2. Impact on Doppler Measurement Accuracy
Phase noise directly corrupts the phase of your received signal. For a weather radar, the Doppler phase shift from pulse to pulse (Δφ = 2π * f_D * PRT) is how you derive radial velocity. Random phase noise adds uncertainty to this measurement, increasing the variance (the "width") of the Doppler spectrum. This means:
- Velocity estimates become noisier, especially for weak weather echoes.
- Spectral width measurements (used to estimate turbulence and droplet size) are artificially inflated.
3. Typical Specifications & What's Acceptable
There's no one-size-fits-all. It's a trade-off between performance and cost. The key metric is single-sideband (SSB) phase noise (L(f)), typically given at offsets from the carrier (e.g., 1 kHz, 10 kHz, 100 kHz).
- General Purpose / Low-Cost Weather Radar: Might get away with -90 to -95 dBc/Hz at 1 kHz offset. Clutter rejection will be limited (maybe 30-40 dB), and you'll have noticeable spectral broadening. Adequate for basic precipitation detection.
- Quality Meteorological Radar (C-band): This is likely your sweet spot. Look for -100 to -110 dBc/Hz at 1 kHz offset. This enables good MTI/MTD performance (50+ dB clutter rejection) and clean Doppler velocity fields. Many commercial airborne weather radars target this range.
- High-Performance / Phased Array Radars: SAR (Synthetic Aperture Radar), MTI for moving ground targets, and high-fidelity wind profiler radars require -110 dBc/Hz or better at 1 kHz, and critically, very low noise floors at offsets out to the PRF/2. These systems might spec -150 dBc/Hz at 100 kHz. This is where costs skyrocket.
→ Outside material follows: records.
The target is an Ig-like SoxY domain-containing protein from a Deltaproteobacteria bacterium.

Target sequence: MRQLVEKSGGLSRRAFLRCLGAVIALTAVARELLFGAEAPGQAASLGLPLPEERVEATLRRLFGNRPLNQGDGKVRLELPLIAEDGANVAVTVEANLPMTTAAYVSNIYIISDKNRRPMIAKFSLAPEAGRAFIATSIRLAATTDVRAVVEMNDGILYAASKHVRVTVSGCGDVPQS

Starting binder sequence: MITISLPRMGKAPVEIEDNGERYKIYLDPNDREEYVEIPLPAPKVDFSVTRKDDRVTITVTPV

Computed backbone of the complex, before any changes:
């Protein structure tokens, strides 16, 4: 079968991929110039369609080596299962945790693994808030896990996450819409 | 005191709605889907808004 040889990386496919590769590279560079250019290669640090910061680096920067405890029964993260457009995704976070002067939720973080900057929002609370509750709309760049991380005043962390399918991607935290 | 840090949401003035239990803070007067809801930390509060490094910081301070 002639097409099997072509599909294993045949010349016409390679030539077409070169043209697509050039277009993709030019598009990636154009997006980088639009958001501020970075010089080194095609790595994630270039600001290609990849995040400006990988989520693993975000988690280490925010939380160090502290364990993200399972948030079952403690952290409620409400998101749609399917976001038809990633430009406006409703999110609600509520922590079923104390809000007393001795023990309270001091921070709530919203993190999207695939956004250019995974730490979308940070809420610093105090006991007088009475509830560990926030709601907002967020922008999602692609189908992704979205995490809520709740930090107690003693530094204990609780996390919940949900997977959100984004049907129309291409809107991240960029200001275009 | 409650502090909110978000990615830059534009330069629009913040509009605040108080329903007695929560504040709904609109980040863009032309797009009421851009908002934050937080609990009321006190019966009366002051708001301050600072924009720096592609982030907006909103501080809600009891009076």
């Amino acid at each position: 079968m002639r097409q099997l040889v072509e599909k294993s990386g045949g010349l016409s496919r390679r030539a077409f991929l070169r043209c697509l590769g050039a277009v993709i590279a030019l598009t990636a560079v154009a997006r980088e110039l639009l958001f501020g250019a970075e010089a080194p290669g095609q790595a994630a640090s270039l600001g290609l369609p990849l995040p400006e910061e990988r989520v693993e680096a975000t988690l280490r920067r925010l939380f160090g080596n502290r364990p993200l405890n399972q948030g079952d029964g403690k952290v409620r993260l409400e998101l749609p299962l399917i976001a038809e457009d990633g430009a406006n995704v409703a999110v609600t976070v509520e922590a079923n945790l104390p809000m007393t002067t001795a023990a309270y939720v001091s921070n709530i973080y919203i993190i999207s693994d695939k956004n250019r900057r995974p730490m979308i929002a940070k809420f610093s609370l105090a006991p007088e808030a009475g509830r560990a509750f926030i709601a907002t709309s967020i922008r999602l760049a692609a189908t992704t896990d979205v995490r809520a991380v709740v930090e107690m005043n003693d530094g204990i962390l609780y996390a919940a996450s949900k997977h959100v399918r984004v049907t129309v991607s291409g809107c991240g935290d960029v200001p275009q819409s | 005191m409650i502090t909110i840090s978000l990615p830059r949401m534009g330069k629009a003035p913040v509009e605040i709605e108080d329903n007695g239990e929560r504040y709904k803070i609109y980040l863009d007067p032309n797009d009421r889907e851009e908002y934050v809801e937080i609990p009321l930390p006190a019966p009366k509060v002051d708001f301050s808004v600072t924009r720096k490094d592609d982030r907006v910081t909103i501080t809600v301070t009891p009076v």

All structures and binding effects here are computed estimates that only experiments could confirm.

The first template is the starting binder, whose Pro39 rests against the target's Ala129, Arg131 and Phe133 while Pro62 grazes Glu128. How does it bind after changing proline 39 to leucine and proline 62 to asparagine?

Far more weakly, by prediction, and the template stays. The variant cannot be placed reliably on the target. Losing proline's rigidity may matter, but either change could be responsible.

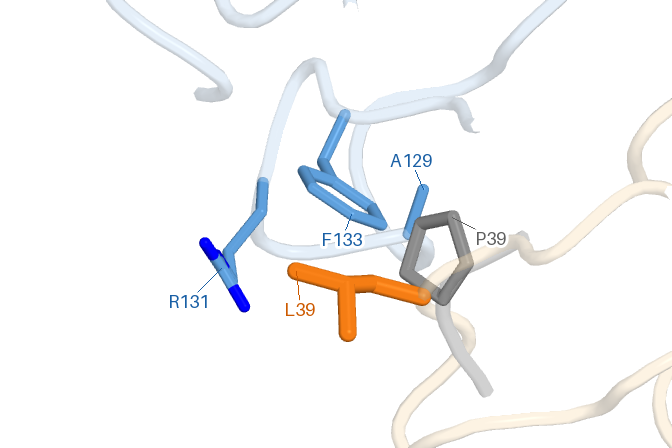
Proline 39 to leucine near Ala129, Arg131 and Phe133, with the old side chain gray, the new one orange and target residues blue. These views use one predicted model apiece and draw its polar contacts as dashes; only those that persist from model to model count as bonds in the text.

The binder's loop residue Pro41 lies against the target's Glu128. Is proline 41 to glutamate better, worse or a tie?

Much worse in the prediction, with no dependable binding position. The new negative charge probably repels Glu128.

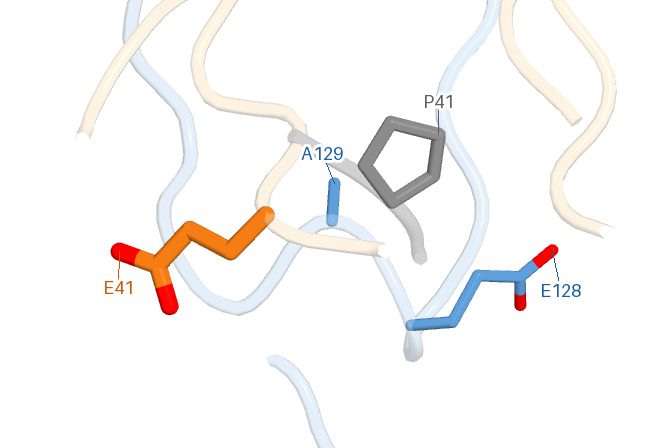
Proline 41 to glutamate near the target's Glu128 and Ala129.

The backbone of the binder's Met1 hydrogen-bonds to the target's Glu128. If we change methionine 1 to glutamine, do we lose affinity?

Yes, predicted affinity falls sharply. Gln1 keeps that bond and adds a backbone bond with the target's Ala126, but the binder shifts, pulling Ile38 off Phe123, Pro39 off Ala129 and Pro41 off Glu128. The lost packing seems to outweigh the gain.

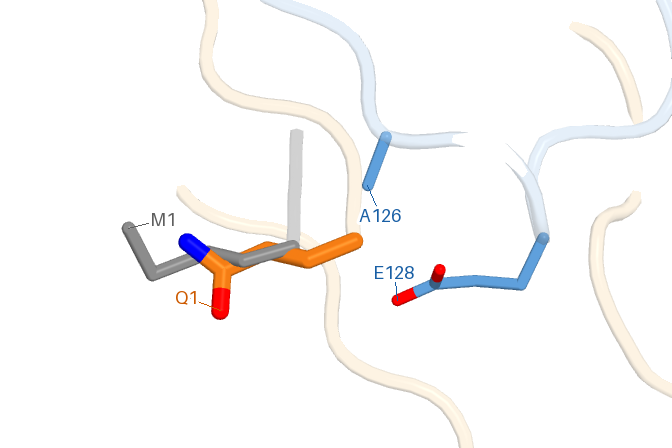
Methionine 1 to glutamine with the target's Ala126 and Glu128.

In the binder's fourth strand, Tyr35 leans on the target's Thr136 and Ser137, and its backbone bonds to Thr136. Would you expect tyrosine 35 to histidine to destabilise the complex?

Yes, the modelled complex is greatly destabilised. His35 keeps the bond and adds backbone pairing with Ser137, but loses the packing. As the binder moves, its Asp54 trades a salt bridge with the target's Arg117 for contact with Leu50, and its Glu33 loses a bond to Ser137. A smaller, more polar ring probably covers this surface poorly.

For your C-band weather radar: A good, modern direct digital synthesizer (DDS) + PLL combination can hit -105 dBc/Hz @ 1 kHz without breaking the bank. Don't just look at the 1 kHz number—ask for the phase noise plot out to 1 MHz. The integrated phase noise (or equivalently, the residual FM) over the clutter bandwidth is what matters. A common pitfall is having great close-in noise but a poor noise floor, which can still limit MDS (Minimum Detectable Signal).
Pro Tip: Model it! Take your expected clutter power (e.g., +50 dBsm for ground clutter at your lowest beam elevation), apply your candidate phase noise profile, and calculate the resulting clutter noise power in your Doppler bins. Compare it to your system thermal noise. This will tell you if you've met your clutter rejection specification.